### [WHAT TO DO]
Please look for the string "bonds" below and report every line in which it occurs.

### [EXERCISE DATA]
--------

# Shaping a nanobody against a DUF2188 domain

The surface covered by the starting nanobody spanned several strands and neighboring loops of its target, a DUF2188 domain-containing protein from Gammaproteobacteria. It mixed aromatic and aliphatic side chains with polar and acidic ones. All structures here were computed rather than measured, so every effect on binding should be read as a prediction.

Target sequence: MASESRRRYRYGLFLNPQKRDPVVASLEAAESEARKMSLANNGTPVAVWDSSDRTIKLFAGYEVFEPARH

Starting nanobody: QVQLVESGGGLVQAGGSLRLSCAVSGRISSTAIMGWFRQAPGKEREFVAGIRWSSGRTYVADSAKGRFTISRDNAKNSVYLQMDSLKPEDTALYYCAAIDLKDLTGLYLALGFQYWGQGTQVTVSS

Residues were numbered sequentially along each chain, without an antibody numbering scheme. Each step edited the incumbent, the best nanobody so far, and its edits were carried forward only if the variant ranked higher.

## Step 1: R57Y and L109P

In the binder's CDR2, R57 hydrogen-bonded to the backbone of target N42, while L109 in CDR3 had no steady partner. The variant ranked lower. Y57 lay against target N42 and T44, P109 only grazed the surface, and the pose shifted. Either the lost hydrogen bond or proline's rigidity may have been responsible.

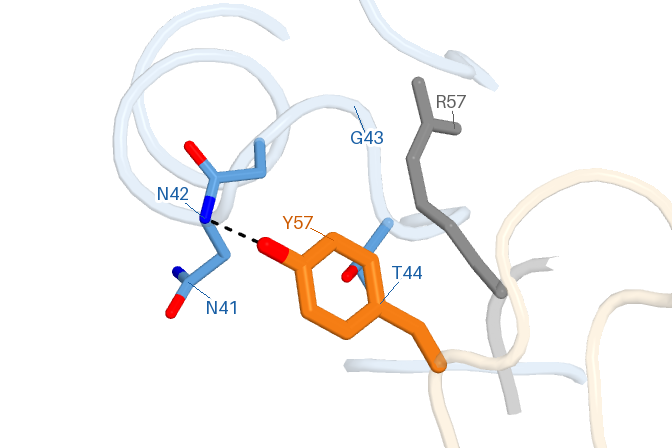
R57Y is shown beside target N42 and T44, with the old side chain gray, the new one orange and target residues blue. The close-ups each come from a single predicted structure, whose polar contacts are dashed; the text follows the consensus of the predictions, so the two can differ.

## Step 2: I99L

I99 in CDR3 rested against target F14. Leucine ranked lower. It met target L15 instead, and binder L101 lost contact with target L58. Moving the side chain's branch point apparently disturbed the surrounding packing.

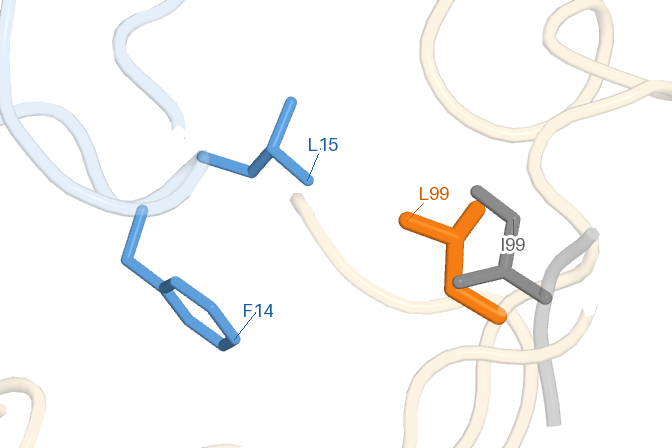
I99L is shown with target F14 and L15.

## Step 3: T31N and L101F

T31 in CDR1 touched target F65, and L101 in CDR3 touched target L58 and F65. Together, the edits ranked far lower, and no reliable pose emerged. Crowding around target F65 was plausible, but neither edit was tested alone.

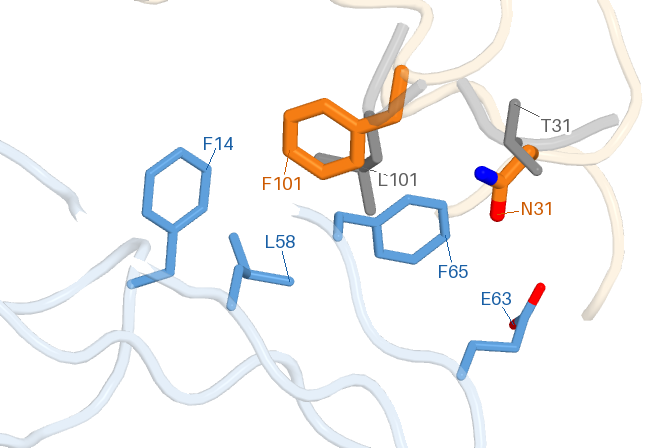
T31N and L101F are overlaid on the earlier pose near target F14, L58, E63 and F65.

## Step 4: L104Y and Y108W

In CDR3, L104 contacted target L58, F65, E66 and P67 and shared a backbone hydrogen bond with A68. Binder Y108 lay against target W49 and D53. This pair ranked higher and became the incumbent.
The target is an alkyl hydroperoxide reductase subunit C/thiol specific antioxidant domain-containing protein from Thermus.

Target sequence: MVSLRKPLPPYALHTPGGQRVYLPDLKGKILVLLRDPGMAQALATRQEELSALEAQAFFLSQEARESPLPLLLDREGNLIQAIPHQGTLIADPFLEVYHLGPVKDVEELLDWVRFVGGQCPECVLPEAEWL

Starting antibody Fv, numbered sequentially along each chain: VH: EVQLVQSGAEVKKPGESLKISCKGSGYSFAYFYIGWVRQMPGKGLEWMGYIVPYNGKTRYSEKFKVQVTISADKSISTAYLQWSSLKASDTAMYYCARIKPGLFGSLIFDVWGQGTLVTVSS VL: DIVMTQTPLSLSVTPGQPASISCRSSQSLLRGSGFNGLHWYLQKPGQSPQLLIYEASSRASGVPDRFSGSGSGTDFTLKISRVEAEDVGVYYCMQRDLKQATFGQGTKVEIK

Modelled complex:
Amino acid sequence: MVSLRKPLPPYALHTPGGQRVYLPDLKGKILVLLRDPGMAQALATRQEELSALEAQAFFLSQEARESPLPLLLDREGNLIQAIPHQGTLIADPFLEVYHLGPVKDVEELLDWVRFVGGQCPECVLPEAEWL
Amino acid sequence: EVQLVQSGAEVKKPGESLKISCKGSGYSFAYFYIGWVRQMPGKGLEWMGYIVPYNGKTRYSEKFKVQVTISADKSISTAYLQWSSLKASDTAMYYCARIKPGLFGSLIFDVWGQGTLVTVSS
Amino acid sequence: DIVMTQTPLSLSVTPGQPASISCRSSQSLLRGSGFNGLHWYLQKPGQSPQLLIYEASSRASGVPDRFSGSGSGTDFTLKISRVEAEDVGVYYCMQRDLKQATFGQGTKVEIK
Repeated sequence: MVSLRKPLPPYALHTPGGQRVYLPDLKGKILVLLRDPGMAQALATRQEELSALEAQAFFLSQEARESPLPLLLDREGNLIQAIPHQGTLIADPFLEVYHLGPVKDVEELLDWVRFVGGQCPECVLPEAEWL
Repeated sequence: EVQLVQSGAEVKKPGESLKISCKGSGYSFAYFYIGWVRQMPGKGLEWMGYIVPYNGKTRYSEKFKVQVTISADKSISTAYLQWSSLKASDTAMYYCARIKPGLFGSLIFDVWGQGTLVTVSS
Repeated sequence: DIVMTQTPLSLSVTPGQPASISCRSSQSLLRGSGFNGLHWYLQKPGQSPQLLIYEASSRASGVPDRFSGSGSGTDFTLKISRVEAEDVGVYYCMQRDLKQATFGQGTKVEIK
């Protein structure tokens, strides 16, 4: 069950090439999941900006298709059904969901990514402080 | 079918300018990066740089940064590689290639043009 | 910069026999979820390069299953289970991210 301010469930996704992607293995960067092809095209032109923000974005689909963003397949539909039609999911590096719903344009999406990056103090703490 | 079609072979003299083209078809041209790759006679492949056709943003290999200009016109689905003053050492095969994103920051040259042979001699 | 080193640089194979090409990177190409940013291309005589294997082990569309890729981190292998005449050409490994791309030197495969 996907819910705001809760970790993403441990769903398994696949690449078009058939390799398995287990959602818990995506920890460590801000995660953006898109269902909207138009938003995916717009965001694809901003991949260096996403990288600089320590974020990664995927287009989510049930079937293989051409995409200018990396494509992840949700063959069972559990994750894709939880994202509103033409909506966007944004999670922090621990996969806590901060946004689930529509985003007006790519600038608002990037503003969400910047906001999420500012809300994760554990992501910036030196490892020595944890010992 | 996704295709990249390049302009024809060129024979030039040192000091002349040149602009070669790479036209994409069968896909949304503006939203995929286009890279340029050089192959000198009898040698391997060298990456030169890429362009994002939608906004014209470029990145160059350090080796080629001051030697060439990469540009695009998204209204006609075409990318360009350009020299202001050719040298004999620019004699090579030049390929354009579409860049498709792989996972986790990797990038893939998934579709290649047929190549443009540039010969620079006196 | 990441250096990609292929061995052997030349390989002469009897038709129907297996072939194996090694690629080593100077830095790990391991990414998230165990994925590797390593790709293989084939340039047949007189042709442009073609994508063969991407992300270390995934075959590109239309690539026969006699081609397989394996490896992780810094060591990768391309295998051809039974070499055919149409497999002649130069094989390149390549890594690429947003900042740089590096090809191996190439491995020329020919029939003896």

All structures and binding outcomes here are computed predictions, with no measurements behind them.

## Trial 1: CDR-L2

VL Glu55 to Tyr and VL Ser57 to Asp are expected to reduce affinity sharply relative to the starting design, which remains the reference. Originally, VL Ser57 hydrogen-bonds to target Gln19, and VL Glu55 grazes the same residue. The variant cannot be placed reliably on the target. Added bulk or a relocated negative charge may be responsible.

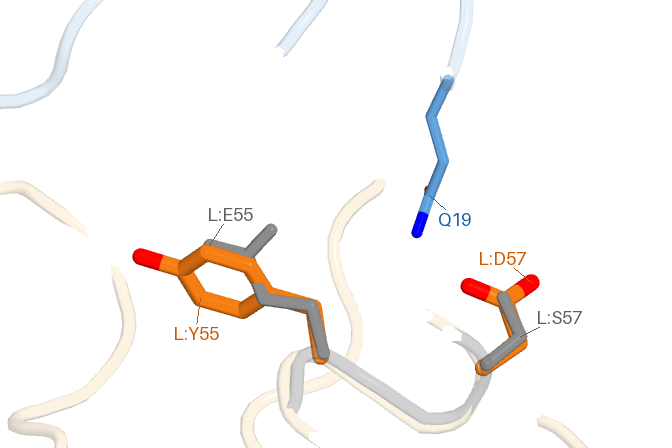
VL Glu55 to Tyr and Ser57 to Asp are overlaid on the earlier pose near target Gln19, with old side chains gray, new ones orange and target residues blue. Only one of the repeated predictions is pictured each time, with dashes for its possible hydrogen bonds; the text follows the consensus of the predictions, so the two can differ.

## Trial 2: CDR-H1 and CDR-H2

--------

### [FINAL ANSWER]
VL Glu55 to Tyr and VL Ser57 to Asp are expected to reduce affinity sharply relative to the starting design, which remains the reference. Originally, VL Ser57 hydrogen-bonds to target Gln19, and VL Glu55 grazes the same residue. The variant cannot be placed reliably on the target. Added bulk or a relocated negative charge may be responsible.
VL Glu55 to Tyr and Ser57 to Asp are overlaid on the earlier pose near target Gln19, with old side chains gray, new ones orange and target residues blue. Only one of the repeated predictions is pictured each time, with dashes for its possible hydrogen bonds; the text follows the consensus of the predictions, so the two can differ.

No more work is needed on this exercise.